In September 2012 the private company Capita was awarded a £40 million contract to help the UK Border Agency locate 170,000 people who were thought to be in the country illegally and assist UKBA in their deportation. Capita is now delivering this contract through an indiscriminate campaign of harassment, with some people reporting phone calls and text messages several times a day. Those contacted include people who left Britain years ago and people who have been granted British citizenship. This represents a sweeping campaign of intimidation against black people, and the outsourcing of another element of racist state repression alongside the immigration detention and transportation functions already outsourced to companies like G4S, Serco and Reliance.

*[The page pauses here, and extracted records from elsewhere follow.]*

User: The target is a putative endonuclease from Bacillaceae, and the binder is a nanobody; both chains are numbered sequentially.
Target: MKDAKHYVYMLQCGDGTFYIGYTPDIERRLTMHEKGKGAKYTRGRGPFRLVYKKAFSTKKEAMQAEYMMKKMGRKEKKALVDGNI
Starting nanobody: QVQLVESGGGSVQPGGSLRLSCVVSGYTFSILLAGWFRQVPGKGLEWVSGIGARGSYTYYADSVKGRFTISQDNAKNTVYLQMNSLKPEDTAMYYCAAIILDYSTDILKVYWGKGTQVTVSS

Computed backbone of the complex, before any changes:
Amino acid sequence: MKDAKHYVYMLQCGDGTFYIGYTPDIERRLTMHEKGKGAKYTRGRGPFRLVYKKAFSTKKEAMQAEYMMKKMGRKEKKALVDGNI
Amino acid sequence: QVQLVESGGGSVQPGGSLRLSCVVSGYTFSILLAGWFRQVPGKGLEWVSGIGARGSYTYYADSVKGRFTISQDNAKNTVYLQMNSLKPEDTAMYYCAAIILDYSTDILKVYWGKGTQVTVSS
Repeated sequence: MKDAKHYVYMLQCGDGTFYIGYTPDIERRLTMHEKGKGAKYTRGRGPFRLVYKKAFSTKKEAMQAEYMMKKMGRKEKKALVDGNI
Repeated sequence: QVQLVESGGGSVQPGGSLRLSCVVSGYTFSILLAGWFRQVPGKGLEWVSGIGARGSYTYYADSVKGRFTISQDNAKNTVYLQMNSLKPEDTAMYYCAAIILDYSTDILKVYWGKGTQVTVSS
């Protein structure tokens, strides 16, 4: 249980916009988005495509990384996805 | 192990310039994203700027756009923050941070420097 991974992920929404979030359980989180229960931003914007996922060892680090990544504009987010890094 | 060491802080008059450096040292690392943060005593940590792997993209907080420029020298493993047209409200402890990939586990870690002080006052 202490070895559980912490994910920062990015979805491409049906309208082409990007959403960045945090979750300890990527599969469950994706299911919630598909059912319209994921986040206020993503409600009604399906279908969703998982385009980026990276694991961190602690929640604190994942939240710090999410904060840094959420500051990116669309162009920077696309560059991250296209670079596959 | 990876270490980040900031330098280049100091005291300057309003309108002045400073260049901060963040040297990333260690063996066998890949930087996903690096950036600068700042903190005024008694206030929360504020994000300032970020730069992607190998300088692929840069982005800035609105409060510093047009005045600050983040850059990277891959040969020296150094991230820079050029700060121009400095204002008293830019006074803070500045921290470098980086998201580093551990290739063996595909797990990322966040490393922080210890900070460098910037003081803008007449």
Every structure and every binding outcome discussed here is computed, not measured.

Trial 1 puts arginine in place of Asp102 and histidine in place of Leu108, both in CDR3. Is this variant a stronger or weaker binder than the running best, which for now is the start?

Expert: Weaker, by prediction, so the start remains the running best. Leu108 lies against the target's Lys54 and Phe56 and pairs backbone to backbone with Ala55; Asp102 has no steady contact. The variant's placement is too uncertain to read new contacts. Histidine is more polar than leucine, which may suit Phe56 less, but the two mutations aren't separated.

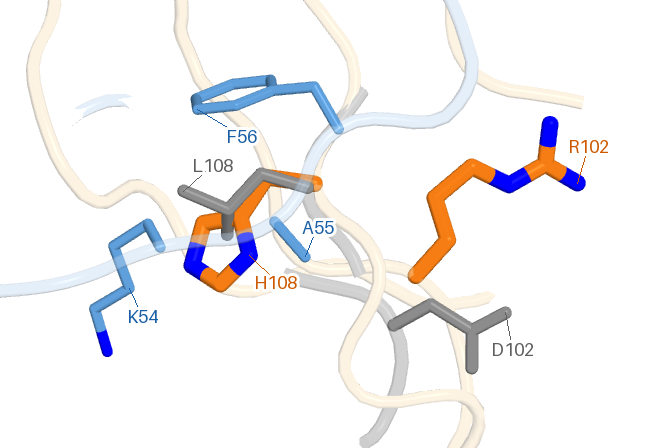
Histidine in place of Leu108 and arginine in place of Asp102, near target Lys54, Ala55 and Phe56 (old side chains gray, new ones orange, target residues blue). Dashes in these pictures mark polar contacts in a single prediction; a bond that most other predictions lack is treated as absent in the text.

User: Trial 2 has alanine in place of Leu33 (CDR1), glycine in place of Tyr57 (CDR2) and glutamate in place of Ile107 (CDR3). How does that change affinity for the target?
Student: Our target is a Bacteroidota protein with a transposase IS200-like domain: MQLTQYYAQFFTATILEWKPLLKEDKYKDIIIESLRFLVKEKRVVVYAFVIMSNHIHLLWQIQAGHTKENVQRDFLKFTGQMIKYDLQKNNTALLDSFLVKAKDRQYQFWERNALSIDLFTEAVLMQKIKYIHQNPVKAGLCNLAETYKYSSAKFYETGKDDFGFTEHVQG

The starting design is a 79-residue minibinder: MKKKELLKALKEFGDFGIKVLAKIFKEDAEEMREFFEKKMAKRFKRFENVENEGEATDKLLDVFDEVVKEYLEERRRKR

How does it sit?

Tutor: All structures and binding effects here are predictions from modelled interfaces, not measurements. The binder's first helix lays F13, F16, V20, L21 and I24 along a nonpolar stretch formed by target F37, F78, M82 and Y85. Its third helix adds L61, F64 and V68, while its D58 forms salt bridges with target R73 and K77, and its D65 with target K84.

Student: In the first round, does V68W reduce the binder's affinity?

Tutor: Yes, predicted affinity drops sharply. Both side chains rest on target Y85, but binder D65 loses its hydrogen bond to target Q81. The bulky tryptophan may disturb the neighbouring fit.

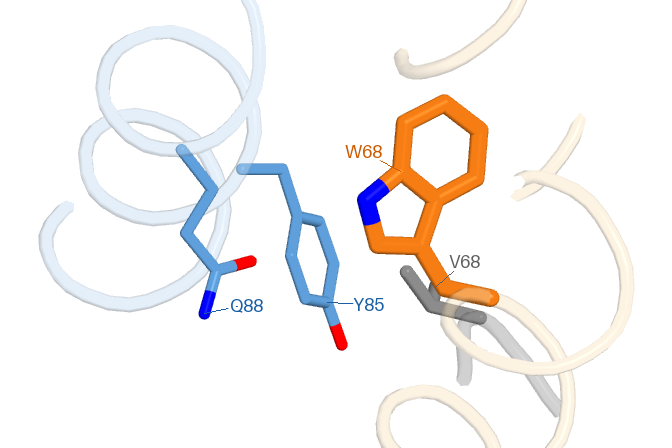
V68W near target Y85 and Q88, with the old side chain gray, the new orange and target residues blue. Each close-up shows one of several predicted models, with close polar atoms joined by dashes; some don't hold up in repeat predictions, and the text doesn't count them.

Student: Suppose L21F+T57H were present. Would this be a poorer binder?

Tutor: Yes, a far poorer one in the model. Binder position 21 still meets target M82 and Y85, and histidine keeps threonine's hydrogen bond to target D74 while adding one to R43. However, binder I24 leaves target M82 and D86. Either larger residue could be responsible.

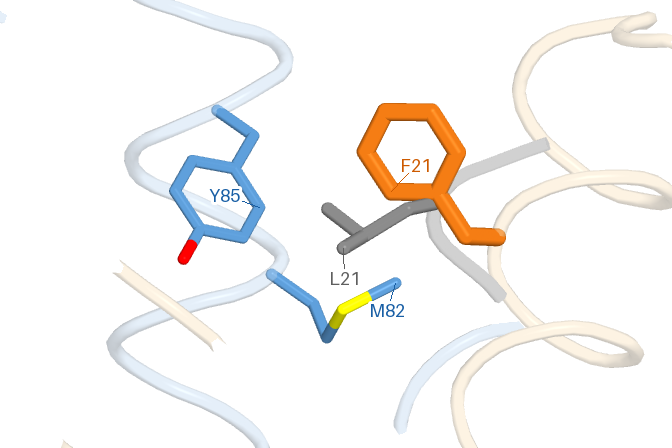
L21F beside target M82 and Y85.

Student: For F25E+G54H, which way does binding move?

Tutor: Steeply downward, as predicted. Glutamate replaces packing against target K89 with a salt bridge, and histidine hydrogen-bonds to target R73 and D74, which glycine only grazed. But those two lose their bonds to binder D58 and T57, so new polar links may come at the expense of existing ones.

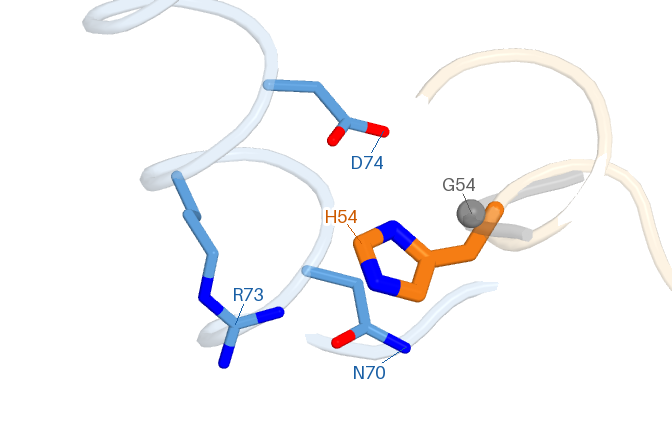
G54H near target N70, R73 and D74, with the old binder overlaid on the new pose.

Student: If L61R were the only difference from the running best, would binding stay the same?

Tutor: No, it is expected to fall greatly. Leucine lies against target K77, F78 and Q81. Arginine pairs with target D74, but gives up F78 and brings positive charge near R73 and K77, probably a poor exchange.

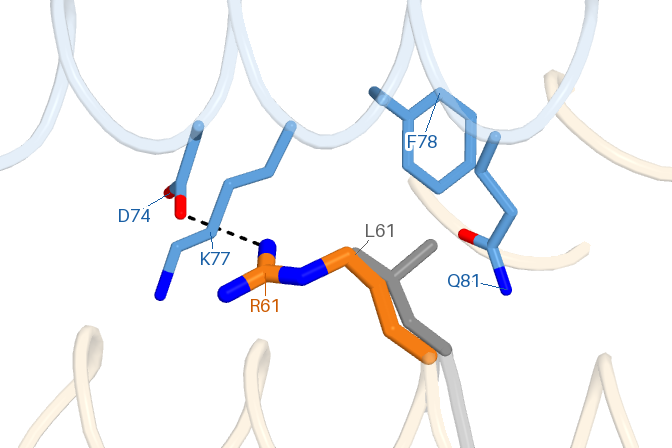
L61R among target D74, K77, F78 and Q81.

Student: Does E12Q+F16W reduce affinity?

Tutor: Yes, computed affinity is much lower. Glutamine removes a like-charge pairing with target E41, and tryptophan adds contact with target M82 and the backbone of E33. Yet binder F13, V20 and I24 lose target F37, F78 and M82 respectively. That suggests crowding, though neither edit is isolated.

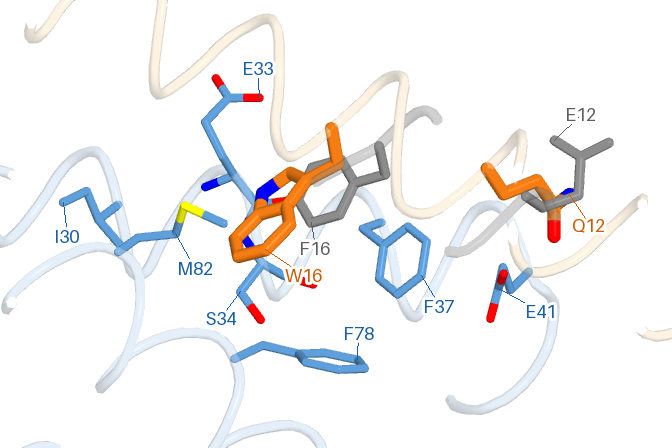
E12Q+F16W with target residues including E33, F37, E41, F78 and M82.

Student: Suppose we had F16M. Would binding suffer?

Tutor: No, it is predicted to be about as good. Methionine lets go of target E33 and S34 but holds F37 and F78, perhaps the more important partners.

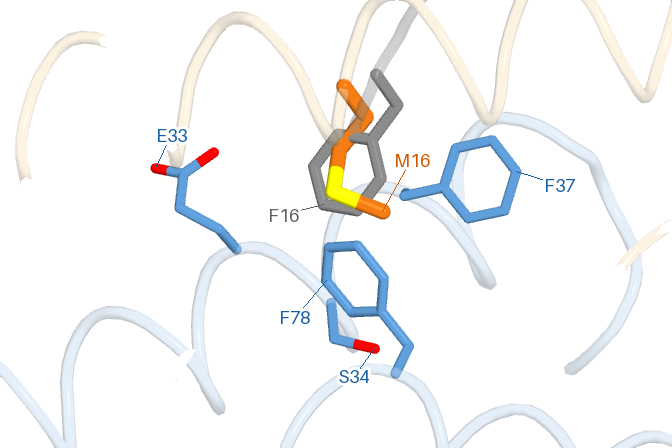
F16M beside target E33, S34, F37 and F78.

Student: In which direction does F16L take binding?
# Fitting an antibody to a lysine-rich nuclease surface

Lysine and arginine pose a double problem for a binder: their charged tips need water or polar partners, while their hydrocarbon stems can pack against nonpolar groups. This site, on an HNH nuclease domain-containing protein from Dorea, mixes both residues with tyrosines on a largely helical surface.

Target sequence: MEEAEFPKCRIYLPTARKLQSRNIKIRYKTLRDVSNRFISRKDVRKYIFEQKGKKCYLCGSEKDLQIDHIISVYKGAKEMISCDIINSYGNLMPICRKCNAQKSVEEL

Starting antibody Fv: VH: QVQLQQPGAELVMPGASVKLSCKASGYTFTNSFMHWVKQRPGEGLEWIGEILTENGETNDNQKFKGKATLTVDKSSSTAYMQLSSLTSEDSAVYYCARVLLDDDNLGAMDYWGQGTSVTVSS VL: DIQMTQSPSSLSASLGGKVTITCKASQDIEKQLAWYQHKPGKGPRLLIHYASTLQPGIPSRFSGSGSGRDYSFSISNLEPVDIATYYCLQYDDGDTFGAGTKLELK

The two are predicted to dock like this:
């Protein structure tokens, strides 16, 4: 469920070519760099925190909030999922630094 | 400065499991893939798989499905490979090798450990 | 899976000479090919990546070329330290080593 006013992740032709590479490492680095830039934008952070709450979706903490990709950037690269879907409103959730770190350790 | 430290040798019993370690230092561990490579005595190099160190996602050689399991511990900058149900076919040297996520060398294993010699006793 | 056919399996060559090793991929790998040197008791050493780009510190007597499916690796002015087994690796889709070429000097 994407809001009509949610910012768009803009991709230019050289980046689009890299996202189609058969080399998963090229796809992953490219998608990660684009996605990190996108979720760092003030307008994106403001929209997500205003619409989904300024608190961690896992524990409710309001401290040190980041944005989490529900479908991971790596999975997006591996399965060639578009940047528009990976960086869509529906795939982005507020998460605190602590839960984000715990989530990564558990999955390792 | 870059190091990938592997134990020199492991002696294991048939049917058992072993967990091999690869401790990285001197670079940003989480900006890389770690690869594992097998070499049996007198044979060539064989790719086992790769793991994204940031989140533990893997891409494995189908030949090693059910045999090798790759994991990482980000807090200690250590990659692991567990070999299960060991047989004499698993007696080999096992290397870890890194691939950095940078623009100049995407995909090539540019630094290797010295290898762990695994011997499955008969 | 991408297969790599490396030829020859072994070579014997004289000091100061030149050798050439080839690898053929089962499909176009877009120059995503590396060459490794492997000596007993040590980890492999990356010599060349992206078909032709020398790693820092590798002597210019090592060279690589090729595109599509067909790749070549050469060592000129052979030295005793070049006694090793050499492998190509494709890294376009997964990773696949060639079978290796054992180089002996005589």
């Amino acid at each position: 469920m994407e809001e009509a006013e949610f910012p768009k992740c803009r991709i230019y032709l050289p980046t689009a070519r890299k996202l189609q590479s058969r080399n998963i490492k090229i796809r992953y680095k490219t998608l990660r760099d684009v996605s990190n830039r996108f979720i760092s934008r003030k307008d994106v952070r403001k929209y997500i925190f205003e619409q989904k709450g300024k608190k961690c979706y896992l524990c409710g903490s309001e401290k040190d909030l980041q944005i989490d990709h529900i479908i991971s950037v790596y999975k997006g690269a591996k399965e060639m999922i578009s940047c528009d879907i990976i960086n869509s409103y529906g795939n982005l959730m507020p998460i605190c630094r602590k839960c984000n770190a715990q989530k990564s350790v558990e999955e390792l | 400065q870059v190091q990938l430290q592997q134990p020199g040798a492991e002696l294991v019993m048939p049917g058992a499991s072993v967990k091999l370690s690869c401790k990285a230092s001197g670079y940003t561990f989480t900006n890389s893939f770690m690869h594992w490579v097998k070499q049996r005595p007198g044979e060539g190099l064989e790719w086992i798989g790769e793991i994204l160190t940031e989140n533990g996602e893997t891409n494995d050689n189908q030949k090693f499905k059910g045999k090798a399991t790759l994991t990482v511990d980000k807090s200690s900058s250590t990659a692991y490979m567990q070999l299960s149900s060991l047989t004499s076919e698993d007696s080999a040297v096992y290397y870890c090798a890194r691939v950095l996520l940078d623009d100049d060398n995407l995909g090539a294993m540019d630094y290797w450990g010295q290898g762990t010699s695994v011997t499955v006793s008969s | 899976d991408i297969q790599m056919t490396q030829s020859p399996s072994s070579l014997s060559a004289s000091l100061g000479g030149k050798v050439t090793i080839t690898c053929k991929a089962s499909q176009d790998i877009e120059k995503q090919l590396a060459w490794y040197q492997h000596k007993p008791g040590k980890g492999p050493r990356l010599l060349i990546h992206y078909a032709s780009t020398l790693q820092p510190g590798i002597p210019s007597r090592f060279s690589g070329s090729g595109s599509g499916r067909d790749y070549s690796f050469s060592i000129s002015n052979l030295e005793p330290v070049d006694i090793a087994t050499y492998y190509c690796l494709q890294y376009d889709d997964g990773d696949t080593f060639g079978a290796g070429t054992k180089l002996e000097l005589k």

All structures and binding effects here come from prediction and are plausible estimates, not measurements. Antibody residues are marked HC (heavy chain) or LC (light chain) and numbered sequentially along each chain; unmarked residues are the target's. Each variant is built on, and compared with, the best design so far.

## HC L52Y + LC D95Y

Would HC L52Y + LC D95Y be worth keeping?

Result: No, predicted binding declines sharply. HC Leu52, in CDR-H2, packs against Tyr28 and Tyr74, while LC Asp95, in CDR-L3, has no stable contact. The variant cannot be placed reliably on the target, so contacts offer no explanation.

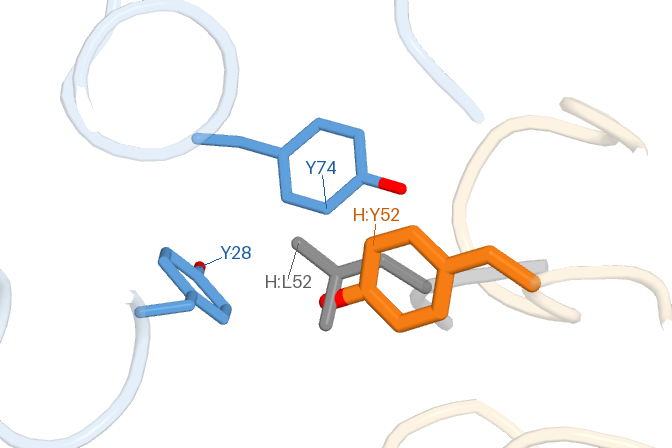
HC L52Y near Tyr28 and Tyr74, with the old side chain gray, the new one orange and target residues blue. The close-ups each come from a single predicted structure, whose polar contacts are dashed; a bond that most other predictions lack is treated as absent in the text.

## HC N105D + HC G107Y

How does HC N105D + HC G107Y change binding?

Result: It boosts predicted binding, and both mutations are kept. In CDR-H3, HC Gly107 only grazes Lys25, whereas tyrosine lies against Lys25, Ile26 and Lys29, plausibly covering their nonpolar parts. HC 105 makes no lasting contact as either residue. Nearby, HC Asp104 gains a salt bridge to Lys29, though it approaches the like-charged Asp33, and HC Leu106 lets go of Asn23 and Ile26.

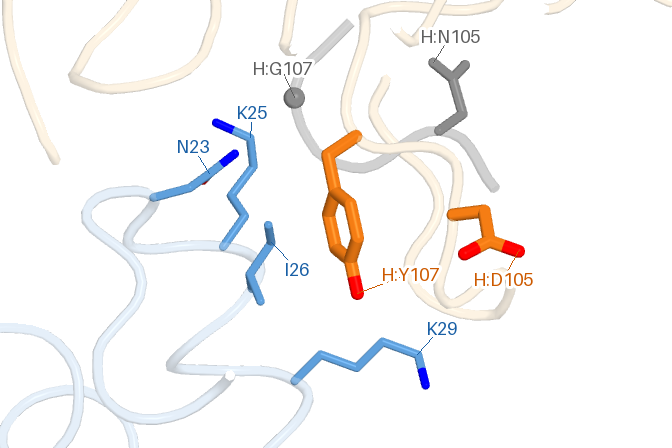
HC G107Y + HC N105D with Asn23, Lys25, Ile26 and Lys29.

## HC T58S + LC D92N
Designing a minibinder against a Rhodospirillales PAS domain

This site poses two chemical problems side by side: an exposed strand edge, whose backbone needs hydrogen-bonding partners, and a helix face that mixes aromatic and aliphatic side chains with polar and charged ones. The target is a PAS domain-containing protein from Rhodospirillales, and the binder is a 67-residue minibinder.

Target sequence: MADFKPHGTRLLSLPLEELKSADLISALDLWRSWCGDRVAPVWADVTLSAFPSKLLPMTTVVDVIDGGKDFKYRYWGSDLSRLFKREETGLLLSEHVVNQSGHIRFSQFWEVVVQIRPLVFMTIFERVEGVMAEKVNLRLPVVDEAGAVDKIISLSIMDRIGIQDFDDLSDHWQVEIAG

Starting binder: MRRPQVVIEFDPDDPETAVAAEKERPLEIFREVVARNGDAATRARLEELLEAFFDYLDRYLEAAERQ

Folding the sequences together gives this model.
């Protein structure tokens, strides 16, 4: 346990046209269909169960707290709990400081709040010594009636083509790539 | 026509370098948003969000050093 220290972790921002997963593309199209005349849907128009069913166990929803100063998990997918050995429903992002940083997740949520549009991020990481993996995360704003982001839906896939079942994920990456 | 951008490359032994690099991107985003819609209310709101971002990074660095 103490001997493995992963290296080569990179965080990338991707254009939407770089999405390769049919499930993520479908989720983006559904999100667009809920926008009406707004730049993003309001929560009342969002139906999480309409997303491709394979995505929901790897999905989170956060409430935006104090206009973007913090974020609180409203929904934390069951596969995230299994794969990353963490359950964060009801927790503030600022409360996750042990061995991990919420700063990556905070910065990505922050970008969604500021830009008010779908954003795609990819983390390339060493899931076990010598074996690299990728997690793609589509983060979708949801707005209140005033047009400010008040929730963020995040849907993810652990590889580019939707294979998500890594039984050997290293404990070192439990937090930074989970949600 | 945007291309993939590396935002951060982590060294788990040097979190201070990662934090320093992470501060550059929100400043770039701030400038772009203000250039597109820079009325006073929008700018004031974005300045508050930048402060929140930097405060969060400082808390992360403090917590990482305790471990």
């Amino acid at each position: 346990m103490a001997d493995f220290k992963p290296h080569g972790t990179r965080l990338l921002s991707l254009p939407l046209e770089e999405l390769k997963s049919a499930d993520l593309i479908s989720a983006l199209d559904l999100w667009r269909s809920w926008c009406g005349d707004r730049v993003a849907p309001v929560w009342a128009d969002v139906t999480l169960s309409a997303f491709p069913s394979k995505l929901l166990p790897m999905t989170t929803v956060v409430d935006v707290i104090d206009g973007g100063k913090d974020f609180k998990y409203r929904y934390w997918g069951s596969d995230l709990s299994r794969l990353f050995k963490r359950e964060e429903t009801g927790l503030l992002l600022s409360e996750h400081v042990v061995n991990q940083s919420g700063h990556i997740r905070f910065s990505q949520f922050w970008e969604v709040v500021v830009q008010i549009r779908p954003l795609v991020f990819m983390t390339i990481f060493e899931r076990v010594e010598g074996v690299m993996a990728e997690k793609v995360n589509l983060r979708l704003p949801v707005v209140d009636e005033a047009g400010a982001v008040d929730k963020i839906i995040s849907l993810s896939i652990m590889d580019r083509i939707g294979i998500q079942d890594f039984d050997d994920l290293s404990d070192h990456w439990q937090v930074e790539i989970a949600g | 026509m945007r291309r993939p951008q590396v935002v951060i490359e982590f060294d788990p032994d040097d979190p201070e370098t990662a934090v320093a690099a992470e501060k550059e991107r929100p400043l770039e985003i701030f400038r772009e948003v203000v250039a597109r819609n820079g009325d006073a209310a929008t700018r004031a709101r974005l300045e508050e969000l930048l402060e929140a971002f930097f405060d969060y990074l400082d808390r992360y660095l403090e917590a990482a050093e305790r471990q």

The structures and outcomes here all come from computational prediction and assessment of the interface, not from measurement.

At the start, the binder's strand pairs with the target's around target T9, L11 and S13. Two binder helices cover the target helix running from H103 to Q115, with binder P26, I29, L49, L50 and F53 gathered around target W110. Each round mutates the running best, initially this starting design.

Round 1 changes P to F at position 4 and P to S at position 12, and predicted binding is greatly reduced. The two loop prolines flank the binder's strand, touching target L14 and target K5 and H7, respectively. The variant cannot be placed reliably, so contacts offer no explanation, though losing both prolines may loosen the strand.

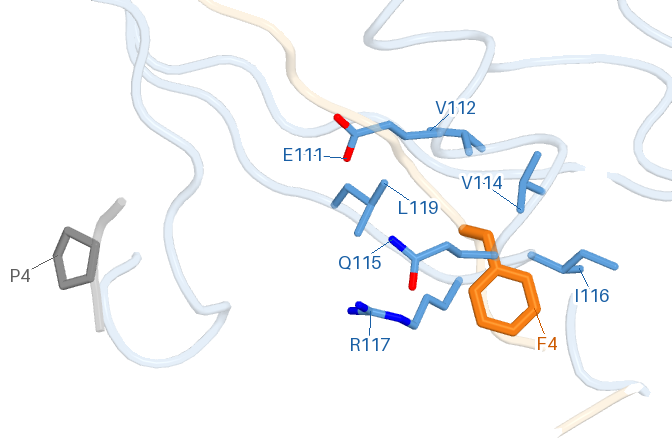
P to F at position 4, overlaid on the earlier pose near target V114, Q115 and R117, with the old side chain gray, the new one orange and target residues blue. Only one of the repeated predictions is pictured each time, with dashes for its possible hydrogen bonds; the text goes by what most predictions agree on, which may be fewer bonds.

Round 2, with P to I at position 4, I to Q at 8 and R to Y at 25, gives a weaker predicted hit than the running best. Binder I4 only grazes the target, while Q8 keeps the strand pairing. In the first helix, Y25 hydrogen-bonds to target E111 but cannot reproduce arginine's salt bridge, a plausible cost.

Capita’s bounty hunter contract for UKBA is just part of a massive and lucrative business. Capita is the largest ‘business process’ outsourcing company in the UK, employing 46,500 people and delivering services in local government, central government, education, transport, health, life and pensions, insurance, and private sector organisations including financial services. The company was formed in 1984, but saw its main growth under Labour, with pre-tax profits growing from £12.3 million in 1996 to £309.8 million in 2010. In March 2006 Executive Chairman Rod Aldridge resigned after it was alleged that government contracts to Capita had been influenced by his loan of £1 million to the Labour Party. Capita describe themselves on their website as having a ‘transformational’ agenda, focussing on ‘emerging markets’, and suggest that the potential UK market for outsourcing is £117 billion per annum, only 7% of which has been outsourced so far. This is just the beginning.